**TASK INSTRUCTIONS**
Go to the line with "User: How's binding" in the entries below and write out every line from there through the line with "User: Does binding", exactly and without pictures.

**Items from a data source**
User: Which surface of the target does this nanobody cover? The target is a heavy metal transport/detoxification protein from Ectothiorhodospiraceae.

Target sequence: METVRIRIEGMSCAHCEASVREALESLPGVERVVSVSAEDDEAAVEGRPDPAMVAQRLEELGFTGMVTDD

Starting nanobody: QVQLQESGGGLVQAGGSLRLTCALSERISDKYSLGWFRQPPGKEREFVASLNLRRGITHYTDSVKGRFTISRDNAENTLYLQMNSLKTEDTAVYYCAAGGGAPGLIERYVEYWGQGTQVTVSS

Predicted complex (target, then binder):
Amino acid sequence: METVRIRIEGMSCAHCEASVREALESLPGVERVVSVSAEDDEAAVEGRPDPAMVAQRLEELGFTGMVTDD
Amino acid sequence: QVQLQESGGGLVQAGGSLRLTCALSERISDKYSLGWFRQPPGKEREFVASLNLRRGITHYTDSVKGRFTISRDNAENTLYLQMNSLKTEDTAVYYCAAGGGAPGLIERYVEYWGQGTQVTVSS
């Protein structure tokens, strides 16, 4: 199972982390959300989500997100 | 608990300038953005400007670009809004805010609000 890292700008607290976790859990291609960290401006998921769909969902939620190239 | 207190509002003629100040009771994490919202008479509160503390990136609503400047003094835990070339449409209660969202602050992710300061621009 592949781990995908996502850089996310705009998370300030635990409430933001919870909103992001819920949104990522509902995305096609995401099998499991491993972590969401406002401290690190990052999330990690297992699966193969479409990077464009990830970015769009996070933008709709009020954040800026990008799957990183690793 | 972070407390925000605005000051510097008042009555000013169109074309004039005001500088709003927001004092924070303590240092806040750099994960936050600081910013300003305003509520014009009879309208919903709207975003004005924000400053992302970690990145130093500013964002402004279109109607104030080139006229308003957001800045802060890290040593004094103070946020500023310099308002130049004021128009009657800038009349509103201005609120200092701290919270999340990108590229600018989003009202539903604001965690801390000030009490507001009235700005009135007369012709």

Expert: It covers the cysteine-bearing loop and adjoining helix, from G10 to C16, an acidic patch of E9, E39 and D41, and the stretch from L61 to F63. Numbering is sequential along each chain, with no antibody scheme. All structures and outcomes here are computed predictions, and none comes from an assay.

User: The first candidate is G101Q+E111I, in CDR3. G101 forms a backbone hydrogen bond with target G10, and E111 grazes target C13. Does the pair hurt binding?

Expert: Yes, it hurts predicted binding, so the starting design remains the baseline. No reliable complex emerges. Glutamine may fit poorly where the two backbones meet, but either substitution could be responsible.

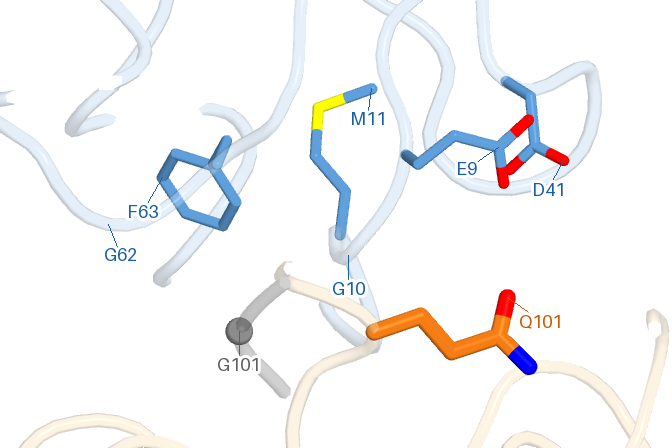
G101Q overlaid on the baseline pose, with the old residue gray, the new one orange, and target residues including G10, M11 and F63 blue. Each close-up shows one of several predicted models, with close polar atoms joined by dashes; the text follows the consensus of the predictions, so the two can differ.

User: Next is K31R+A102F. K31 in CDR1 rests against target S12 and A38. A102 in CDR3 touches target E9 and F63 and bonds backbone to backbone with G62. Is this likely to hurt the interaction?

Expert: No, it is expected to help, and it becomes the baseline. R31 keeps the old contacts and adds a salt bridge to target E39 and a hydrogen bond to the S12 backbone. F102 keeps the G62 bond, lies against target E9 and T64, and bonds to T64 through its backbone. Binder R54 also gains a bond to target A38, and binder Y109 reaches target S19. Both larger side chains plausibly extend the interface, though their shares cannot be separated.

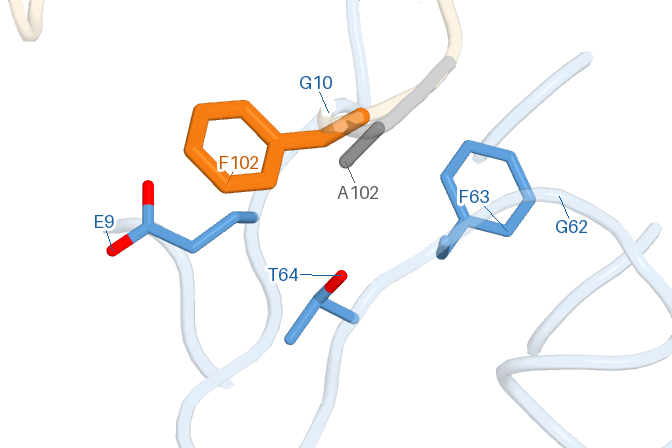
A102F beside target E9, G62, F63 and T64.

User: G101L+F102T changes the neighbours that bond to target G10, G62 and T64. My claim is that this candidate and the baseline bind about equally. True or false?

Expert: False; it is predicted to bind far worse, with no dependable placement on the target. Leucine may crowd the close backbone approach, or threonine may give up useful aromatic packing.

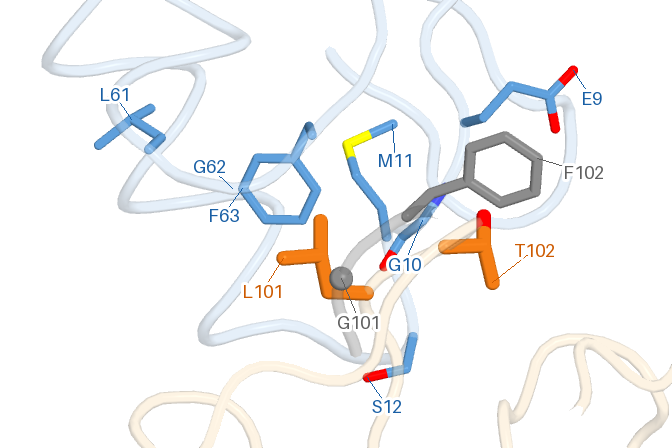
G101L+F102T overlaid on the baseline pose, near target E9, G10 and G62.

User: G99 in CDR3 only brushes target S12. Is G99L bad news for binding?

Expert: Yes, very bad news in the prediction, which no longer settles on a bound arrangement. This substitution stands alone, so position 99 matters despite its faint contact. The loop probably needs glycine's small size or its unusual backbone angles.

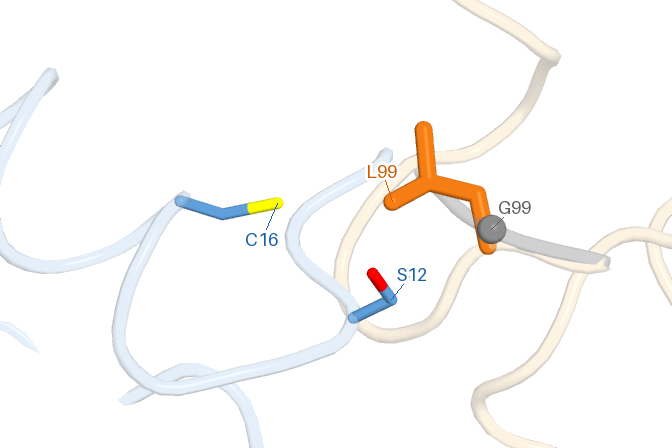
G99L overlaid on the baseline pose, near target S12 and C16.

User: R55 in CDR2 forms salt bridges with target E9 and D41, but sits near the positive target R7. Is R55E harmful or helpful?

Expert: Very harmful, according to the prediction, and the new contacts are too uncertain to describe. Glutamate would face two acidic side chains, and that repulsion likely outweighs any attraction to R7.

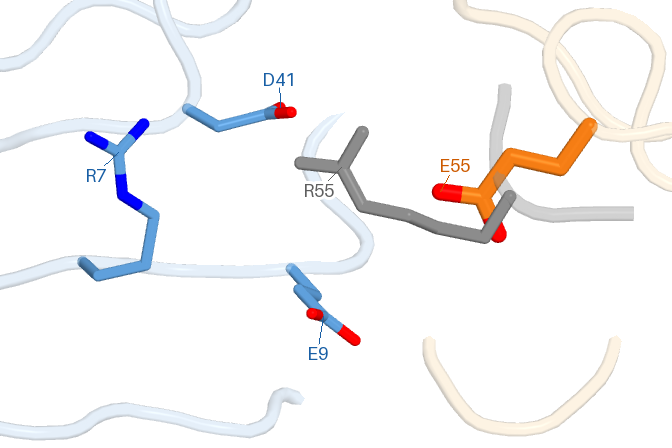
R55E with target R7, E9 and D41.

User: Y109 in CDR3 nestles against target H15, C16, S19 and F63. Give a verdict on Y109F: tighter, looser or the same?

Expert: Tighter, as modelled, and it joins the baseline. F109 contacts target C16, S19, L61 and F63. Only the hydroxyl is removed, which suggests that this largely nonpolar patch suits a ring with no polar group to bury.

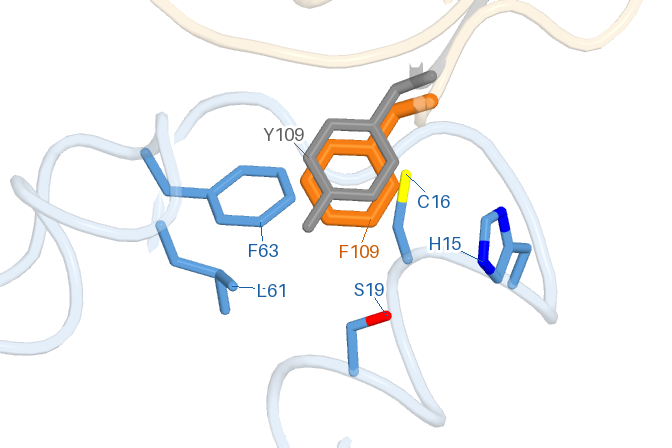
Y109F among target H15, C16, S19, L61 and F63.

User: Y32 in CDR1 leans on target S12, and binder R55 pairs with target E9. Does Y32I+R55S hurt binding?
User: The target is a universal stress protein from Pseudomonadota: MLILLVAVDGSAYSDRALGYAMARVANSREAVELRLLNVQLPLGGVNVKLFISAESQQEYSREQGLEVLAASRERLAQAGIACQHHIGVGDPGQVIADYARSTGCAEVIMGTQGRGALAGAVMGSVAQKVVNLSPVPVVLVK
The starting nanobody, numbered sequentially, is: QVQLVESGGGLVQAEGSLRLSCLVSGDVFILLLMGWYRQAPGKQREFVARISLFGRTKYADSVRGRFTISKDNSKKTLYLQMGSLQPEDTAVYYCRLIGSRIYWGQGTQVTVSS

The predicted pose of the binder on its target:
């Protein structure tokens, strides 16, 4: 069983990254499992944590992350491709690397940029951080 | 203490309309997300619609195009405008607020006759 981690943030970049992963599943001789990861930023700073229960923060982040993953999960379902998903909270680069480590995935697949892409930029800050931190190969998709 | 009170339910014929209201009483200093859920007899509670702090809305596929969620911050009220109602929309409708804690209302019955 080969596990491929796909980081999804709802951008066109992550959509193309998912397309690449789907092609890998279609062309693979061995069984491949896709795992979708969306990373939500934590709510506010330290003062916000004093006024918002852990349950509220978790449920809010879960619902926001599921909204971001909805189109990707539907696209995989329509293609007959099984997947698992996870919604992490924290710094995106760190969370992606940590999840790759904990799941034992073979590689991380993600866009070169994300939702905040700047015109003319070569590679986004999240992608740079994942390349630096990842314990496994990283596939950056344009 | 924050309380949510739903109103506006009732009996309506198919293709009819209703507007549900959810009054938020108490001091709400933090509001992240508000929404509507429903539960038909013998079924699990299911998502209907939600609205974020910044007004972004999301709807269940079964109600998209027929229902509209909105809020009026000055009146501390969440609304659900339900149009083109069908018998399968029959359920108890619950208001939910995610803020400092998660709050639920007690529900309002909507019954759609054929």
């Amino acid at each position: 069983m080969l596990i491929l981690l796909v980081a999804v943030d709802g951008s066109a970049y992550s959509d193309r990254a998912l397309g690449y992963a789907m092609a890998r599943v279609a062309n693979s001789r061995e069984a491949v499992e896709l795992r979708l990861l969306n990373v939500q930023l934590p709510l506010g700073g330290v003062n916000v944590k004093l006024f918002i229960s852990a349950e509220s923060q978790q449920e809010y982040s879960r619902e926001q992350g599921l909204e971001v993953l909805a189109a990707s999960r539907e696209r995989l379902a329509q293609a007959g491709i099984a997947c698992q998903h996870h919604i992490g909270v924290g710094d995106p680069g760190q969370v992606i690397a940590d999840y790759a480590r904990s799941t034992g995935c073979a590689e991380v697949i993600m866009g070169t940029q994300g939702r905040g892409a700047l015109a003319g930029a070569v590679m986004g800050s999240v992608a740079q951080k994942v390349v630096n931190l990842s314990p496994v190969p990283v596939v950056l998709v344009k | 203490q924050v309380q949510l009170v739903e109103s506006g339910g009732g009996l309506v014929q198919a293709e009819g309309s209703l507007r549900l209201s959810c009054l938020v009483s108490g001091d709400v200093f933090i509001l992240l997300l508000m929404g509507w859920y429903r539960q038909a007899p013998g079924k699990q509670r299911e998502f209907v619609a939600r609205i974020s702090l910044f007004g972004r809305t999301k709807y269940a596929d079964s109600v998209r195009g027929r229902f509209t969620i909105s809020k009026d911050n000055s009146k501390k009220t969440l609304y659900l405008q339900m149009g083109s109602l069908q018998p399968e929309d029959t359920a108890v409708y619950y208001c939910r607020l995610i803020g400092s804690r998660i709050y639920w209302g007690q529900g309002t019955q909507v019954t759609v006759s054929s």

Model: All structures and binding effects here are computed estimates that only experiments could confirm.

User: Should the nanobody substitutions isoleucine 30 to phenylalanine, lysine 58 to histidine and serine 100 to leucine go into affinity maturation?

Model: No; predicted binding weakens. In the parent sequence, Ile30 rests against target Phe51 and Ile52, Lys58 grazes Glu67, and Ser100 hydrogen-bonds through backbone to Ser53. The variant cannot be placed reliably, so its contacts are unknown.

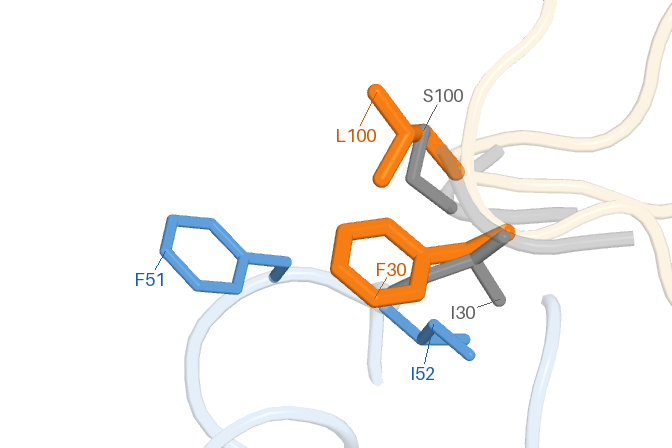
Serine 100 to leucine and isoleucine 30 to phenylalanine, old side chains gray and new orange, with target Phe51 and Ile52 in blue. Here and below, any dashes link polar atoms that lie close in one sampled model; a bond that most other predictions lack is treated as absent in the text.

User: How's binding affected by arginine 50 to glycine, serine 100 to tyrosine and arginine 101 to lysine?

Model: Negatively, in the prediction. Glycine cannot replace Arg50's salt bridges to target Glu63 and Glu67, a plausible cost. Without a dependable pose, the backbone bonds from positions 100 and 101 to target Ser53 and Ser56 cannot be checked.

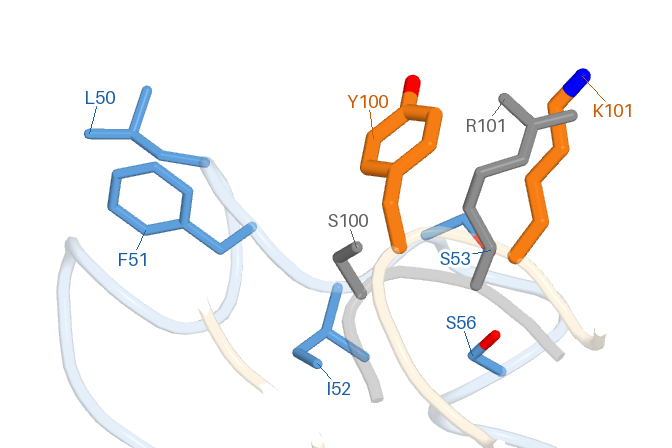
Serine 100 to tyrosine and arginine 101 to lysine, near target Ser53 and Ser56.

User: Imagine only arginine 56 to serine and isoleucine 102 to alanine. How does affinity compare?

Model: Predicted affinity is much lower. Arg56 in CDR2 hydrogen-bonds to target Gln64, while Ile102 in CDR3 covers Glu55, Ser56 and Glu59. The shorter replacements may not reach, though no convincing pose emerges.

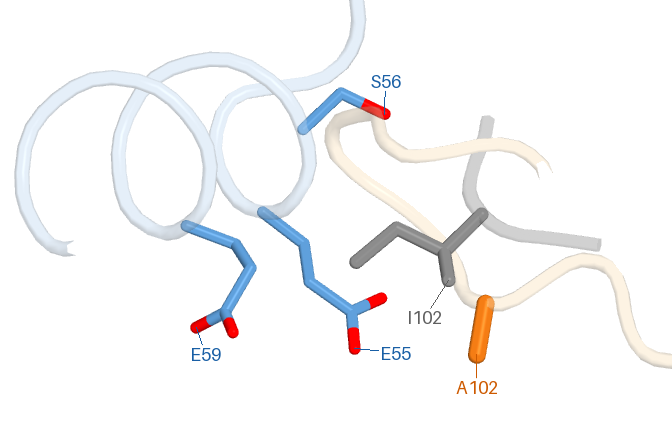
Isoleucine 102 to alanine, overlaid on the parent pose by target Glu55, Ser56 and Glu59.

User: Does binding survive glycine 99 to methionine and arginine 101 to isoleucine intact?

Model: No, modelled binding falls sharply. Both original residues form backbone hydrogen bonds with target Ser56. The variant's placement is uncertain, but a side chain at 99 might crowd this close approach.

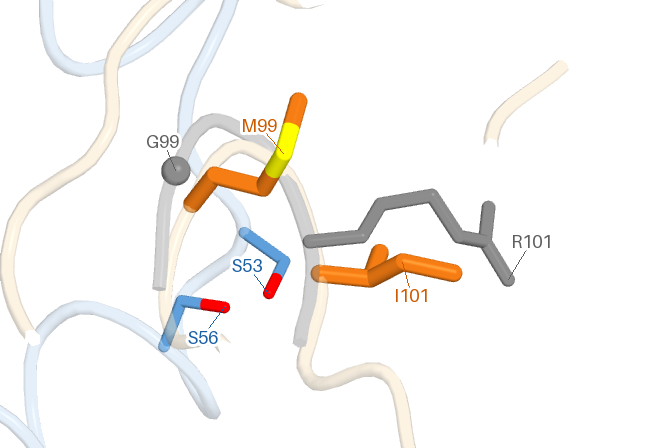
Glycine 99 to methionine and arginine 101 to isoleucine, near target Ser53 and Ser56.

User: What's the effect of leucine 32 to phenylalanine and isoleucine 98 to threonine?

**WRITTEN SOLUTION**
User: How's binding affected by arginine 50 to glycine, serine 100 to tyrosine and arginine 101 to lysine?

Model: Negatively, in the prediction. Glycine cannot replace Arg50's salt bridges to target Glu63 and Glu67, a plausible cost. Without a dependable pose, the backbone bonds from positions 100 and 101 to target Ser53 and Ser56 cannot be checked.

Serine 100 to tyrosine and arginine 101 to lysine, near target Ser53 and Ser56.

User: Imagine only arginine 56 to serine and isoleucine 102 to alanine. How does affinity compare?

Model: Predicted affinity is much lower. Arg56 in CDR2 hydrogen-bonds to target Gln64, while Ile102 in CDR3 covers Glu55, Ser56 and Glu59. The shorter replacements may not reach, though no convincing pose emerges.

Isoleucine 102 to alanine, overlaid on the parent pose by target Glu55, Ser56 and Glu59.

User: Does binding survive glycine 99 to methionine and arginine 101 to isoleucine intact?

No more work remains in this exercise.